No child left behind…

Supporting the Team Long Distance

I am hung over from the midnight match, manning 2 computers to watch my son’s 3  o’clock college game live on-line at 10 pm Euro time.

Squinting at a stop/start video picture, the size of a deck of cards, on one screen while scrolling down another tracking “delayed” live stats, is almost more frustrating than no game connection at all.
After leading, Nic’s team lost in the last second.  I shout, swear and slap the desk. Why stay up all night to follow a losing team during a losing season especially when my son plays only minutes?  Because I feel honored that he suited up even just to sit the bench.  He offered me a chance to be a part of sport USA, which I sacrificed when  I moved abroad.
Ironically, I left States in pursuit of a better life, at least for a female basketballer out of a job.  When my pro team folded, I flew to Paris where I was so lost I might as well have been blindfolded.  After two years in Germany, a car accident ended my career.  Now, a never day goes by without throbbing between my shoulder blades, in my low back, and at the base of my skull due to a broken spine.  Though it’s been 3 decades since I last drove the baseline, no physical pain compares to my heartache every time I see a hoop.
Fate played a nasty trick. I gave up my family and homeland in pursuit of the right to play basketball, but that privilege disintegrated when my body failed me.  I forfeited my own right, as well as, those of my children.
Whereas Americans relive their athletic exploits through their offspring, I bore my children abroad where sports never mattered the same way.

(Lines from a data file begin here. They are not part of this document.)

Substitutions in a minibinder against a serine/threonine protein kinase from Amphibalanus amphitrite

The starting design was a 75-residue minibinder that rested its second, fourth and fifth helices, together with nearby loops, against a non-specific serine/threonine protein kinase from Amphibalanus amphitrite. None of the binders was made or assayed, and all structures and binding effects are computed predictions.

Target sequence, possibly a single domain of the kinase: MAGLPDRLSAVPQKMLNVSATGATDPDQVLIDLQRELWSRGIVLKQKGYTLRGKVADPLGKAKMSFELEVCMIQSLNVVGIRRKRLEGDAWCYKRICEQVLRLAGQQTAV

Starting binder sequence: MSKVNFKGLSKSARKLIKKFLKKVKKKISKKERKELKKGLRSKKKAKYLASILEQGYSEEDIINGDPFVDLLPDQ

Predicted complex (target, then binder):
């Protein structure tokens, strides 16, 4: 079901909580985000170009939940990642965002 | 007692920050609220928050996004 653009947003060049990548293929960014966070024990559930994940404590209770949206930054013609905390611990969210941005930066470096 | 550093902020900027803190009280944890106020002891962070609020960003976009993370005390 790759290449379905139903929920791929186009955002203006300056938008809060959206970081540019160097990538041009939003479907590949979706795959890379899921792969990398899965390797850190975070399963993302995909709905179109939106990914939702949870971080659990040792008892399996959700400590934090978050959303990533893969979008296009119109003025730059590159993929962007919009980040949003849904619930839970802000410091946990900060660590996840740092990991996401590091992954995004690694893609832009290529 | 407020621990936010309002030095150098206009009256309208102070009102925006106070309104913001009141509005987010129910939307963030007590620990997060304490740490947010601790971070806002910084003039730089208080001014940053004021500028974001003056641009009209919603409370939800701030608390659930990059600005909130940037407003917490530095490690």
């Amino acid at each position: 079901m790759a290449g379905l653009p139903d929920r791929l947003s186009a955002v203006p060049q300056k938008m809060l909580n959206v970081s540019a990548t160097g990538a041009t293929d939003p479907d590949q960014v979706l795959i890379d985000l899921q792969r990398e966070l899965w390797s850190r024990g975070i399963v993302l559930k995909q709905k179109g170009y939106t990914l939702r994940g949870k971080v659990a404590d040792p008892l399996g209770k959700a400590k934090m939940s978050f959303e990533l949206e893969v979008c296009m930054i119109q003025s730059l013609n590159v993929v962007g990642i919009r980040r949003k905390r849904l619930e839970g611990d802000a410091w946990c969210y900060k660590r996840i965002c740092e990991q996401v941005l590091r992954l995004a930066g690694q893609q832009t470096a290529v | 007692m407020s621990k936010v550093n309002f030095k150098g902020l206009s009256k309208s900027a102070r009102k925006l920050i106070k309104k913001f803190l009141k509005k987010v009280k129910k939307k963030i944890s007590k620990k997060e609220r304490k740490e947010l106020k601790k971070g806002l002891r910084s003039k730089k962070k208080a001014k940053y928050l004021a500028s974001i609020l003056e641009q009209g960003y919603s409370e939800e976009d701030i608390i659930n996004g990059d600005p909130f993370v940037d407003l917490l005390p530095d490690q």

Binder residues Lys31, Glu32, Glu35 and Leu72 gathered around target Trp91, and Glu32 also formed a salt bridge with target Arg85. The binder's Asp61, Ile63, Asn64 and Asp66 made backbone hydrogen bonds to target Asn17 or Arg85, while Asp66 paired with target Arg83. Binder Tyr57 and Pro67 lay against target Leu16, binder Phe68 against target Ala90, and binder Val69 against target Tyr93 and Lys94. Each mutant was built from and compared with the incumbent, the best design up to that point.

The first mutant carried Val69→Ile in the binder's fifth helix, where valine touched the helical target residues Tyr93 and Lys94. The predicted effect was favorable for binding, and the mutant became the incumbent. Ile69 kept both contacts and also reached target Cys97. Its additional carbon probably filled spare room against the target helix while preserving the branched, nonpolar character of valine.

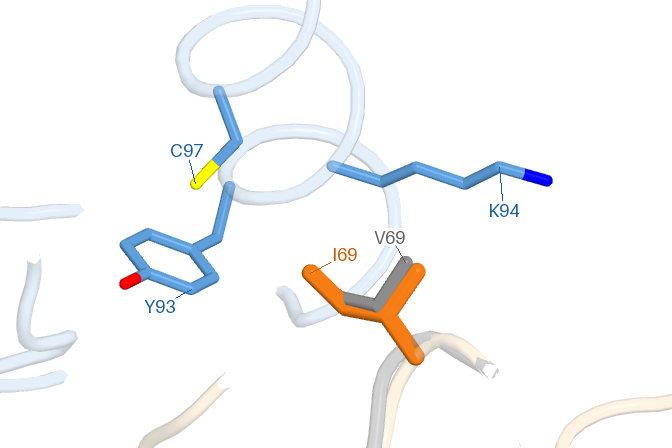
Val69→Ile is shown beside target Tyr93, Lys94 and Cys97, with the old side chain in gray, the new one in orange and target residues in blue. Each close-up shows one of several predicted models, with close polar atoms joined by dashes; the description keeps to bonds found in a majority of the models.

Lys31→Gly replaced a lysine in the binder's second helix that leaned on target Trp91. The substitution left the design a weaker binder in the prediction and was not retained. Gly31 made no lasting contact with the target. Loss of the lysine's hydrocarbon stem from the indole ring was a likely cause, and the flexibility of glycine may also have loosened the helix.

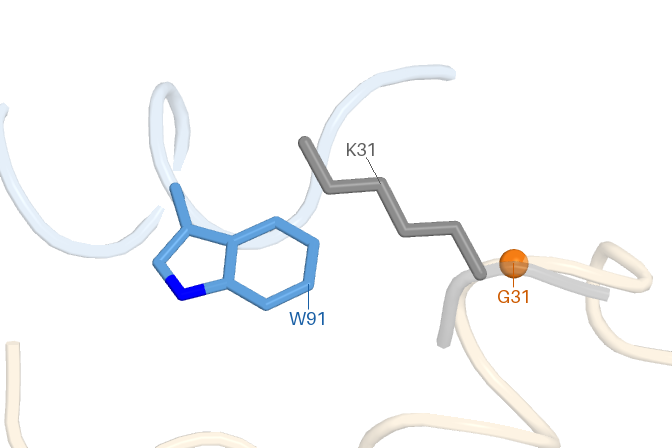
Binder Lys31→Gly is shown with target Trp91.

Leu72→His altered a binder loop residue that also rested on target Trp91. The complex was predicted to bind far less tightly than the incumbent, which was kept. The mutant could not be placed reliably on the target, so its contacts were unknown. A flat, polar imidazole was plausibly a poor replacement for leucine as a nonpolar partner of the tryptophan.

Even though Nic and Nat, son and daughter of a semi pro volley ball and a pro b-ball player, inherited our athletic prowess, raised in France and Switzerland, they never had the same opportunities as American kids who learned how to give-and-go in kindergarten.
To send them back to the States to play college is a long shot; yet they rise to the challenge.
Guilty of imposing my goals, I rationalize that being part of a team in the competitive American atmosphere will make them better prepared for the reality of the work world.  But will it?  Or am I merely trying to resurrect my old dream and play again by standing on their strong, young legs?
Had I been able to play a few more seasons in Europe, and enjoy club ball into middle age, would I feel less frustrated?  My interrupted final season, like unfinished business, haunts me with a loss so profound nothing fills it, not coaching, teaching, writing, nor even marriage and motherhood.  Now with my body racked by pain, I lay in bed, staring at the pine ceiling of my Swiss home, praying, « Help me find another purpose. »  From as far back as I can remember, I lived to run, jump and play; the rest was just background music for my own “break” dance.  Each day, like a mantra, I repeat « Focus on what you can do, not on what you cannot!»
Just Do It!
So I stumble, fight to stand and cheer long distance, «Go team!»  Real players never lose; they learn.  And then step back on the court.